At Trujillo bus station we bought tickets for the six a.m.
bus down the coast to the fishing port of Chimbote. ‘From there, you can buy tickets to Huaraz, and from Huaraz to Huari,’ said the helpful clerk. I turned to Elaine, ‘Chimbote is a big fishing port, it might be fun to stay a night, get some fresh seafood.’
The Chimbote bus took us across the town, and into the desert. Elaine pointed to a brown silhouette, like half a ziggurat, already undulating in the hot air rising from the sand. We had visited the Temple of the Sun two years before. Below it was the smaller, but better preserved, Temple of the Moon. They were the work of the Moche people, and, until their fall around
AD
800, this was the glorious capital of the civilisation which created the Lord of Sipán. The Temple of the Sun was the largest building in the native Americas, covering thirteen acres. One hundred and thirty million bricks once raised it over ninety feet high. Spanish gold-fever ruined the temple. It was too big to excavate, so they diverted a river into the side of it, washing the adobe bricks into mud and sieving the waste. Little was found. Wisely, the Moche lived in the desert and farmed the coastal plain. Modern Trujillo sprawls all over the plain, and they try to irrigate the desert. They are now using all the known water, and no one has any idea where to find more.

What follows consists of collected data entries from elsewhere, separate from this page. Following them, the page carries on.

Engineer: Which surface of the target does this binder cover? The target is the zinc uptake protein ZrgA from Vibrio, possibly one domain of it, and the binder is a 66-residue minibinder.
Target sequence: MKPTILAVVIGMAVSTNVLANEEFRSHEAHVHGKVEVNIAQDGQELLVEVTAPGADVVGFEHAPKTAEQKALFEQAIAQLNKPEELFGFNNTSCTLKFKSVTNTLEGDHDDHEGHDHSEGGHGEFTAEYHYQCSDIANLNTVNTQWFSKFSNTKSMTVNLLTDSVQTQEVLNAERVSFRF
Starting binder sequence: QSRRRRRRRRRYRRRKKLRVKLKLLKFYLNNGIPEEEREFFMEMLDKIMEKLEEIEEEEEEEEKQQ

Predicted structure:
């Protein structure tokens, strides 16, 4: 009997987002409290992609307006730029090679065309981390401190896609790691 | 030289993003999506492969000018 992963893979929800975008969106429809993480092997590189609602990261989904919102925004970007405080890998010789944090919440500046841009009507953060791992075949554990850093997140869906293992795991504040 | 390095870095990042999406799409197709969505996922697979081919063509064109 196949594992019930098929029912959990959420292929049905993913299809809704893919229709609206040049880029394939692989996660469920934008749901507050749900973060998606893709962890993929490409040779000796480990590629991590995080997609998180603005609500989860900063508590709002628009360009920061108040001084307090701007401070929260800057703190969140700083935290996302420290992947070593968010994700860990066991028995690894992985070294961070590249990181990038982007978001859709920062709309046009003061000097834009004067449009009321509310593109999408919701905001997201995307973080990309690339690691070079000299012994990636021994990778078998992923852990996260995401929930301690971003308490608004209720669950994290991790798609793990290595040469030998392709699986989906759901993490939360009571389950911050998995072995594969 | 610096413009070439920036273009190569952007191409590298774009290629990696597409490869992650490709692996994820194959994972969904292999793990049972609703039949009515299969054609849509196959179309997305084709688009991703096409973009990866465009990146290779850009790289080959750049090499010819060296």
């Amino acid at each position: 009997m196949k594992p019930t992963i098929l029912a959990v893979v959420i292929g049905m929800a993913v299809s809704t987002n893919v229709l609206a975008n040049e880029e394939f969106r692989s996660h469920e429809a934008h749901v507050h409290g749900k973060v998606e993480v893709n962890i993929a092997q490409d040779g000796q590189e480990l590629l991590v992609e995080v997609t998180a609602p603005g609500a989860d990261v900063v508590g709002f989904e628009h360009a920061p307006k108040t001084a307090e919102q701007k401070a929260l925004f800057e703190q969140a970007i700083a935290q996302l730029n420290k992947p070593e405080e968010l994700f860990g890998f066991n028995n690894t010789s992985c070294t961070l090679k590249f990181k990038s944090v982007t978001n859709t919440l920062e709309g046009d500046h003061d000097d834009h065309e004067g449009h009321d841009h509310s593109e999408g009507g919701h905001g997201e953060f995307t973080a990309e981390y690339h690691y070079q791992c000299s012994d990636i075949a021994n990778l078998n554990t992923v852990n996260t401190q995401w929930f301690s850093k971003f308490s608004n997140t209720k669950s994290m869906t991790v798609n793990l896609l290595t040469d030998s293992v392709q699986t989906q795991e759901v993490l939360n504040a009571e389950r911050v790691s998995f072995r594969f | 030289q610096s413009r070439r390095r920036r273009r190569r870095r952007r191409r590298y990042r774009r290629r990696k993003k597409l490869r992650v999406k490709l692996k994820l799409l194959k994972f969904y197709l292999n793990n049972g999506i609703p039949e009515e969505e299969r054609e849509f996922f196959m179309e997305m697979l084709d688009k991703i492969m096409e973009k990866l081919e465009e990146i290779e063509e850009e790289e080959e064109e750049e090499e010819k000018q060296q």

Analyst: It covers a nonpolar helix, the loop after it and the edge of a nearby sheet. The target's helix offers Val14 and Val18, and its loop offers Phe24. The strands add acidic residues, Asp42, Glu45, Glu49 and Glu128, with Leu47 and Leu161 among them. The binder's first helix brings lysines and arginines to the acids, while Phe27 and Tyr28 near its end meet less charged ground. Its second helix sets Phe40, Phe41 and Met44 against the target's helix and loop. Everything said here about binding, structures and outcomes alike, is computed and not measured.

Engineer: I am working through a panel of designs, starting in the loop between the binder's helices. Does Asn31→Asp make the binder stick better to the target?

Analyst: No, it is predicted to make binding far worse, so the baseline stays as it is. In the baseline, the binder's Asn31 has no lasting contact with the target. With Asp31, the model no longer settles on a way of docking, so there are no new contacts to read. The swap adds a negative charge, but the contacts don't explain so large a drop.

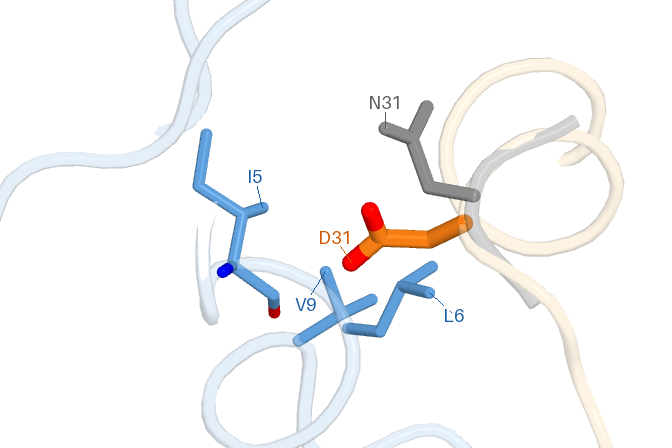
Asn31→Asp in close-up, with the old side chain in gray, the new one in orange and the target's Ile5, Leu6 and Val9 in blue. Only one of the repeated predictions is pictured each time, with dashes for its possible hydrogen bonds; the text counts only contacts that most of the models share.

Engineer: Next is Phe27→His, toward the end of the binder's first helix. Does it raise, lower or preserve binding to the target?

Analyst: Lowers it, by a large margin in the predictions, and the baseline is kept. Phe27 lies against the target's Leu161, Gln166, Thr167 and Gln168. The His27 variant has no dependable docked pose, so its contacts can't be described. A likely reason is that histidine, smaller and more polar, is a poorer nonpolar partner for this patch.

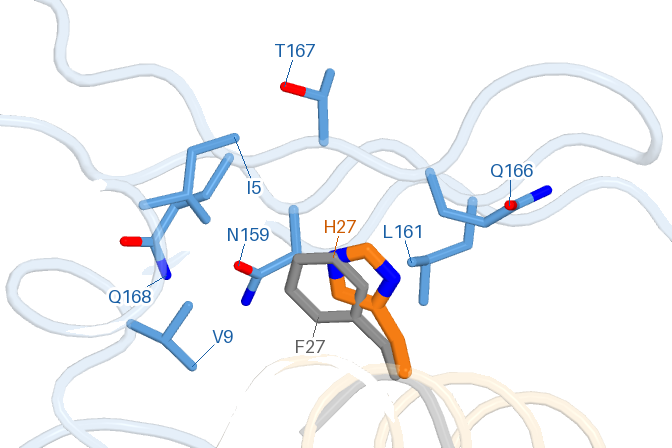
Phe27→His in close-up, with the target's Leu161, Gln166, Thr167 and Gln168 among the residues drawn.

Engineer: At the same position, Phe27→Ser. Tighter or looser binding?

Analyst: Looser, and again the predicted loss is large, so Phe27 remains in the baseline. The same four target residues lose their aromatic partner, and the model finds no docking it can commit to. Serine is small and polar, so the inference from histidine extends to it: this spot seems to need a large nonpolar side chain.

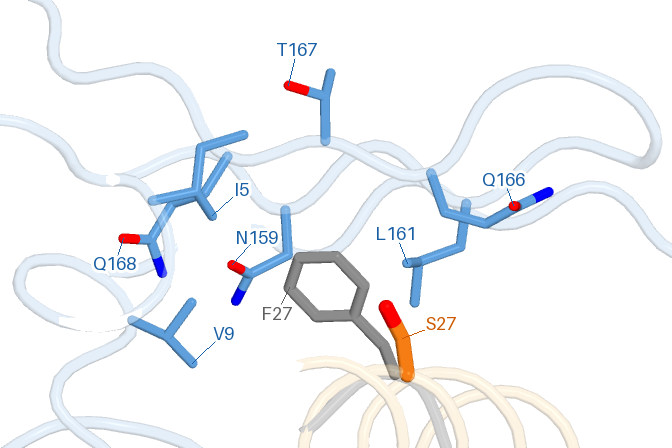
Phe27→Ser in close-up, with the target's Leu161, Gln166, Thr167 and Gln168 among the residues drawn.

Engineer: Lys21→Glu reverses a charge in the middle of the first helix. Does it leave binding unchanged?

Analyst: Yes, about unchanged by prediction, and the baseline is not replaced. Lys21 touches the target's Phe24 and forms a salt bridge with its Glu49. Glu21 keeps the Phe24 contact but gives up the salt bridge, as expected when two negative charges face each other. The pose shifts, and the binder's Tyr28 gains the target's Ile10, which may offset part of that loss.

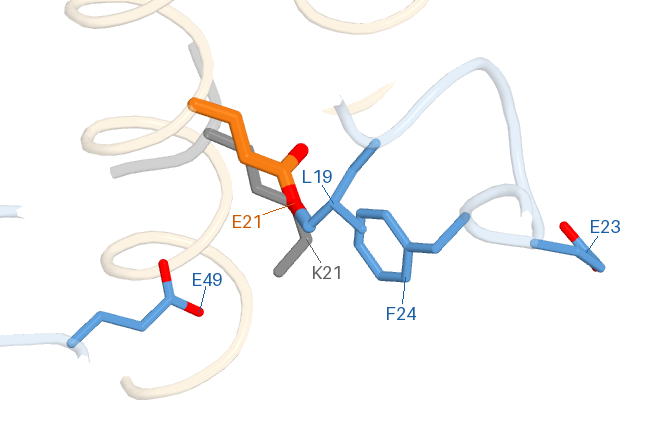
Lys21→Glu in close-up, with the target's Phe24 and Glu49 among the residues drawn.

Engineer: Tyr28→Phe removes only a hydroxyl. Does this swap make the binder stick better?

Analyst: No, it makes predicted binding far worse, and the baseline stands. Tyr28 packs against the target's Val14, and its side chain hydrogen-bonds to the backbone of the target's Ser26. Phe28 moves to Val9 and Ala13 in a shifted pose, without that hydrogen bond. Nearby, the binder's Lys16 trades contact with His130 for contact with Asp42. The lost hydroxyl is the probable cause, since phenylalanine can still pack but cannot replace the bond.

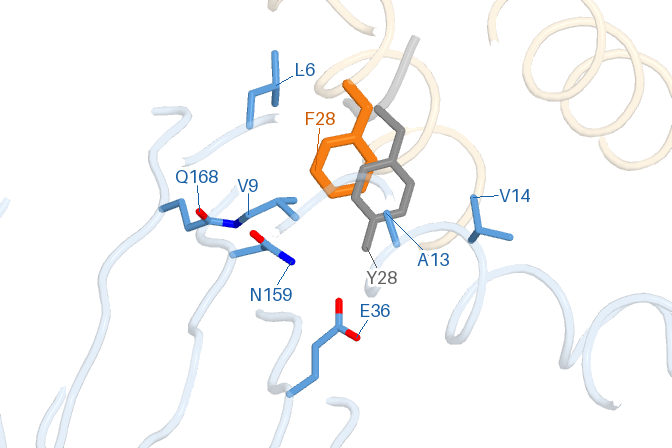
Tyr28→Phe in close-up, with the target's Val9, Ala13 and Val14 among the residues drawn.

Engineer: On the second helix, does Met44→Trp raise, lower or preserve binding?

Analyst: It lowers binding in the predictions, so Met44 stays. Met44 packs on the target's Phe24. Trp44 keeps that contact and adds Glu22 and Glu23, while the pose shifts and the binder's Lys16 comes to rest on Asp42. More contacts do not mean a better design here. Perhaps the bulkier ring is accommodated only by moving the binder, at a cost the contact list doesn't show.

We rolled south, hugging the straight and sandy coast. Shore, sea and sky shivered in a grey dance. Huge cinder-grey engineering sheds and smelters announced Chimbote. It sits on the shore of what was once the richest fishery in the world. Trembling anchovies poured into iced wooden cases in rivers of shimmering chainmail. In the sixties, overfishing began to take its toll. In 1970, an earthquake flattened the city.